▶ How to complete this task
From the records below, extract only the lines running from the line with "Residues belong to" to the line with "## Helix 3 and its neighbours", both lines included, reproducing them exactly.

▶ Material for the task
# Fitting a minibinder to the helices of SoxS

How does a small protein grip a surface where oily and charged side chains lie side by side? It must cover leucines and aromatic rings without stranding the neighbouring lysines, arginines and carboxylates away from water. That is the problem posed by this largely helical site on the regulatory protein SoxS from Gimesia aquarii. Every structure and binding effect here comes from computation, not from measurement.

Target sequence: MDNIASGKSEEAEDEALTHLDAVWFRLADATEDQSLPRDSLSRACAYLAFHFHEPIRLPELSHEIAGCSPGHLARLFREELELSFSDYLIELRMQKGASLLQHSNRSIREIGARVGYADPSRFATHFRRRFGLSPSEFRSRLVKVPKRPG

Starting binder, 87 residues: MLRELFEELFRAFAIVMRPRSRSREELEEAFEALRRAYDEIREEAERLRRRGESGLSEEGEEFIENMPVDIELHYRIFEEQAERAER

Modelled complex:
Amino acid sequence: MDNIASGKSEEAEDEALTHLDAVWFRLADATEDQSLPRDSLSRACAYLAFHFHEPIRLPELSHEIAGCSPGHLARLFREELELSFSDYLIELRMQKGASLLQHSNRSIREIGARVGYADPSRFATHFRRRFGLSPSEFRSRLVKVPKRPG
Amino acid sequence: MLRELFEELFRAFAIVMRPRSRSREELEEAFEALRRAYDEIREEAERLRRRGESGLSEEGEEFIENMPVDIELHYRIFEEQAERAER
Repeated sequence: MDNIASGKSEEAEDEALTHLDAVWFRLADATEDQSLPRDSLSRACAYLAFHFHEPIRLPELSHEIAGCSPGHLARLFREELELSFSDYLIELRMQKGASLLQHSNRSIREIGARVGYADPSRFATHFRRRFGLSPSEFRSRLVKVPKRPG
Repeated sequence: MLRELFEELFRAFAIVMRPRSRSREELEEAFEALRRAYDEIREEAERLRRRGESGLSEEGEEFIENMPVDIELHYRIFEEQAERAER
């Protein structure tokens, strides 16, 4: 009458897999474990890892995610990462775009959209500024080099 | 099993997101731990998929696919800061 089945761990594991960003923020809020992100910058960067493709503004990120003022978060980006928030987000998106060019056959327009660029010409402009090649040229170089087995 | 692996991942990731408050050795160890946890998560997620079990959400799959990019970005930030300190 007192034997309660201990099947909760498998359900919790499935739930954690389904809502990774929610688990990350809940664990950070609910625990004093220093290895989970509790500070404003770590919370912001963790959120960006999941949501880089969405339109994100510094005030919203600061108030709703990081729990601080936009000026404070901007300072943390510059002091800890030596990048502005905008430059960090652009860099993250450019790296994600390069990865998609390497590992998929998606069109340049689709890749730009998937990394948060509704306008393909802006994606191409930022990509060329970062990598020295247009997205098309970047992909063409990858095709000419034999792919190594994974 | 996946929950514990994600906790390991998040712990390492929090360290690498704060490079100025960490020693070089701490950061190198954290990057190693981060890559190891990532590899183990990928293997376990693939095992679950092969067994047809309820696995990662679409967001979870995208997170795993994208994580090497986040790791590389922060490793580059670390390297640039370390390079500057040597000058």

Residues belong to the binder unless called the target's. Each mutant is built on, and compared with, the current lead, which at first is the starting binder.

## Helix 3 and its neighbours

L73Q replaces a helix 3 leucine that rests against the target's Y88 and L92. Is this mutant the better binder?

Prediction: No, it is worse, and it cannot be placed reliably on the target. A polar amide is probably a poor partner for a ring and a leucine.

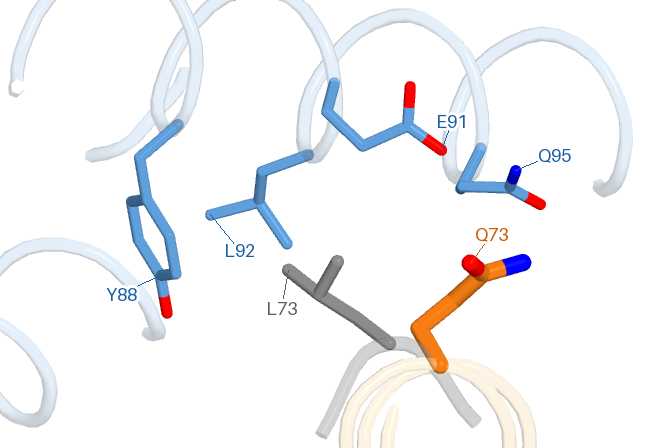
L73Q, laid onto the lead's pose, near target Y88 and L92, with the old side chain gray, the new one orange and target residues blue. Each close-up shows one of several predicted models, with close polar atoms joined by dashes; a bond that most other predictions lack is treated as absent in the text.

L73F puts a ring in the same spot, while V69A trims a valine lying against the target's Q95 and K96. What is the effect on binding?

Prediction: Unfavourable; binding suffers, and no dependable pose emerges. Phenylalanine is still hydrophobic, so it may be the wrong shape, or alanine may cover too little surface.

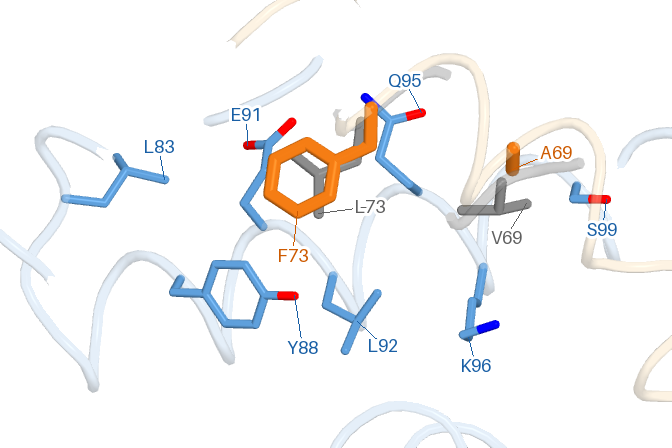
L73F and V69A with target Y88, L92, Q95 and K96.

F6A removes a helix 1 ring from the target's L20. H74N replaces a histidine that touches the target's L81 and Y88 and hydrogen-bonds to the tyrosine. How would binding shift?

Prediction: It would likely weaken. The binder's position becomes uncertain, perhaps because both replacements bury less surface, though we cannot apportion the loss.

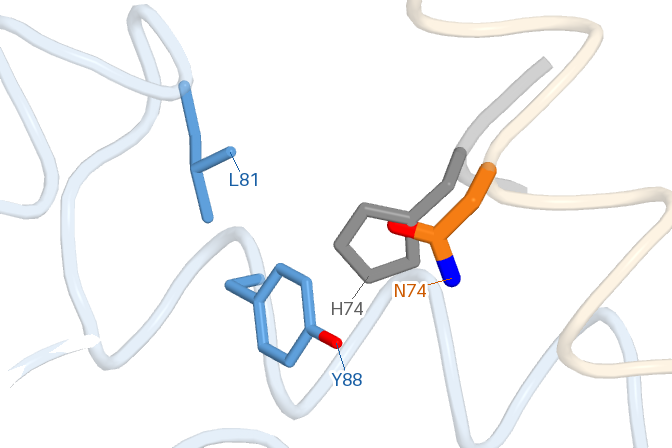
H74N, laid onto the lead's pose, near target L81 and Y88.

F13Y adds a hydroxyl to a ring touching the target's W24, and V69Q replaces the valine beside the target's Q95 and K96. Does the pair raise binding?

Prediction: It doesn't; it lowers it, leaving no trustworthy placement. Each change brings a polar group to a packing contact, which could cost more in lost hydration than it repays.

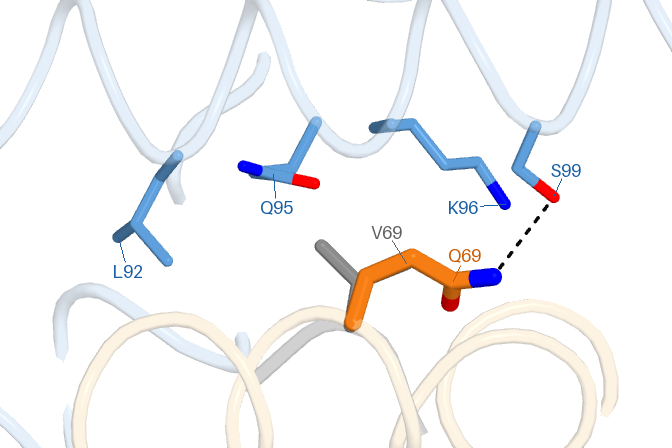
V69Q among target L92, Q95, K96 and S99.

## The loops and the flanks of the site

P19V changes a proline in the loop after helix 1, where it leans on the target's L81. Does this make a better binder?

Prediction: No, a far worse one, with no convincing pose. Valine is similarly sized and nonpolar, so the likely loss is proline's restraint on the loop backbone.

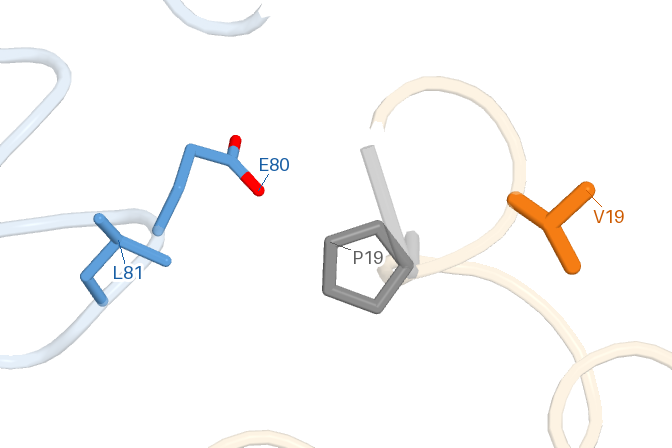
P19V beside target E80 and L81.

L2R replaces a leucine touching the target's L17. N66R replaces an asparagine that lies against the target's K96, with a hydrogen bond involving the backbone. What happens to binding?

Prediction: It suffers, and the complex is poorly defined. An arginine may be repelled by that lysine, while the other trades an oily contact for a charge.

▶ Expected output
Residues belong to the binder unless called the target's. Each mutant is built on, and compared with, the current lead, which at first is the starting binder.

## Helix 3 and its neighbours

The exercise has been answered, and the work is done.